En aquel tiempo, vio Juan el Bautista a Jesús, que venía hacia él, y exclamó: “Éste es el Cordero de Dios, el que quita el pecado del mundo. Éste es aquel de quien yo he dicho: ‘El que viene después de mí, tiene precedencia sobre mí, porque ya existía antes que yo’. Yo no lo conocía, pero he venido a bautizar con agua, para que él sea dado a conocer a Israel”.
Entonces Juan dio este testimonio: “Vi al Espíritu descender del cielo en forma de paloma y posarse sobre Él. Yo no lo conocía, pero el que me envió a bautizar con agua me dijo: ‘Aquel sobre quien veas que baja y se posa el Espíritu Santo, ése es el que ha de bautizar con el Espíritu Santo’. Pues bien, yo lo vi y doy testimonio de que éste es el Hijo de Dios”.
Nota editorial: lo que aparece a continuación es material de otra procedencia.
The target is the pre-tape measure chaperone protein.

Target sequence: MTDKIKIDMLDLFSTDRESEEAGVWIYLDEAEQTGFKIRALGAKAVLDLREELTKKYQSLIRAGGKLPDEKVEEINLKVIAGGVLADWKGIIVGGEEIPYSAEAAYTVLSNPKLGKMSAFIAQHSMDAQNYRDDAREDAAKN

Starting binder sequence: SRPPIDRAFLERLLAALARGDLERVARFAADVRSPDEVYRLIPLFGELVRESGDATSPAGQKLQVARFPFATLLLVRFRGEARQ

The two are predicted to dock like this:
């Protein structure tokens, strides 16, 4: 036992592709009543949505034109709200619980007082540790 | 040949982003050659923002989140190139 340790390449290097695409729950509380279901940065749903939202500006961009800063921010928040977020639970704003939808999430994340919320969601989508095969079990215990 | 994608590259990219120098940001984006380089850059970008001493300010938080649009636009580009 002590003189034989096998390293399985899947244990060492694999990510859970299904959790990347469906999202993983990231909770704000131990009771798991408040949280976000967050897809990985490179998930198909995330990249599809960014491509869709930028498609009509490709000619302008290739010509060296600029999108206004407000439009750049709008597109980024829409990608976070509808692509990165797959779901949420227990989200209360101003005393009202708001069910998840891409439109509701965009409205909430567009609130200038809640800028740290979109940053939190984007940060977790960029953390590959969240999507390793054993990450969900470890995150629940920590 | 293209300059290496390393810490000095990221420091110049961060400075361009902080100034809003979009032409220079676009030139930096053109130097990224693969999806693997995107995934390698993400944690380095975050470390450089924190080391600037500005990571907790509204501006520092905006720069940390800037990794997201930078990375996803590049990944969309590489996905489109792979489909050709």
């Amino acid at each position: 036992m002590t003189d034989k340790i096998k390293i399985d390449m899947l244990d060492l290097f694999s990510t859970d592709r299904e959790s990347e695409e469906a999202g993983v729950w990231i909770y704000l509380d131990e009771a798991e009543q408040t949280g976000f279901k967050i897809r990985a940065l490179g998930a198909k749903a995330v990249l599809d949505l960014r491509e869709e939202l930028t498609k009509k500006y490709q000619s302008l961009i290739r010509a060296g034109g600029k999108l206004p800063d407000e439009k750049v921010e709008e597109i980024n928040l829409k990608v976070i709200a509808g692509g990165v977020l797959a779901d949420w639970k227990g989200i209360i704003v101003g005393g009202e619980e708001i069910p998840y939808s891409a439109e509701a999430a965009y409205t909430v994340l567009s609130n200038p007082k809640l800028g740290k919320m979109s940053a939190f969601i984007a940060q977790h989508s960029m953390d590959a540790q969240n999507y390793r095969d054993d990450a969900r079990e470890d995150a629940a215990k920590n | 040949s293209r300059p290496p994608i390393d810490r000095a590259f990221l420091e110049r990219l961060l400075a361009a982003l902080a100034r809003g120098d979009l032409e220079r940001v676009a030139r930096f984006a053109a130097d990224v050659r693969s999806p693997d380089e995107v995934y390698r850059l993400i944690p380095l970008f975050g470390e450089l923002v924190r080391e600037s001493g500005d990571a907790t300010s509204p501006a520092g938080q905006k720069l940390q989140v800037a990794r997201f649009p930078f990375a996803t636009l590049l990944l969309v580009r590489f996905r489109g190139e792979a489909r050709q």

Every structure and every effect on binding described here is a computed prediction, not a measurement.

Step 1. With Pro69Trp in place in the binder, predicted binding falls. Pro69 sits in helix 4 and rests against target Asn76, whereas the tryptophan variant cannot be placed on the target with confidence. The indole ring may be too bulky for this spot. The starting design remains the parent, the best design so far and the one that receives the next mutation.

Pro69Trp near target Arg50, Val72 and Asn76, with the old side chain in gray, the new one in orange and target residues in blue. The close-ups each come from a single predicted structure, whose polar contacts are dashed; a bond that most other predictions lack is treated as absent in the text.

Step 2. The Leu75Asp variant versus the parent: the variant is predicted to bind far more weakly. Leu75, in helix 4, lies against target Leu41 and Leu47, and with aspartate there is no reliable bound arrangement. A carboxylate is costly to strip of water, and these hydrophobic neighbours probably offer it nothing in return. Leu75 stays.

El Evangelio que escuchamos este domingo, hace una clara referencia al concepto del Siervo de Yahvé, del cual nos hablara el profeta Isaías en el Antiguo Testamento: “todos estábamos perdidos como rebaño, cada uno seguía su propio camino, el Señor hizo recaer sobre de él, la iniquidad de todos nosotros. Maltratado, se dejó humillar y no abrió la boca, era como cordero llevado al matadero, como oveja muda delante de quien la trasquila y no abrió la boca” (Isaías 53,6-7).
San Juan, al referirse a Jesús como: “el Cordero de Dios, que quita el pecado del mundo”, (v. 29) lo presenta como el Mesías, el elegido. Así, apenas al inicio de este Evangelio, nos da una referencia clara del Salvador: su tarea será asumir el pecado del mundo sobre sí y su característica será no abrir la boca para defenderse.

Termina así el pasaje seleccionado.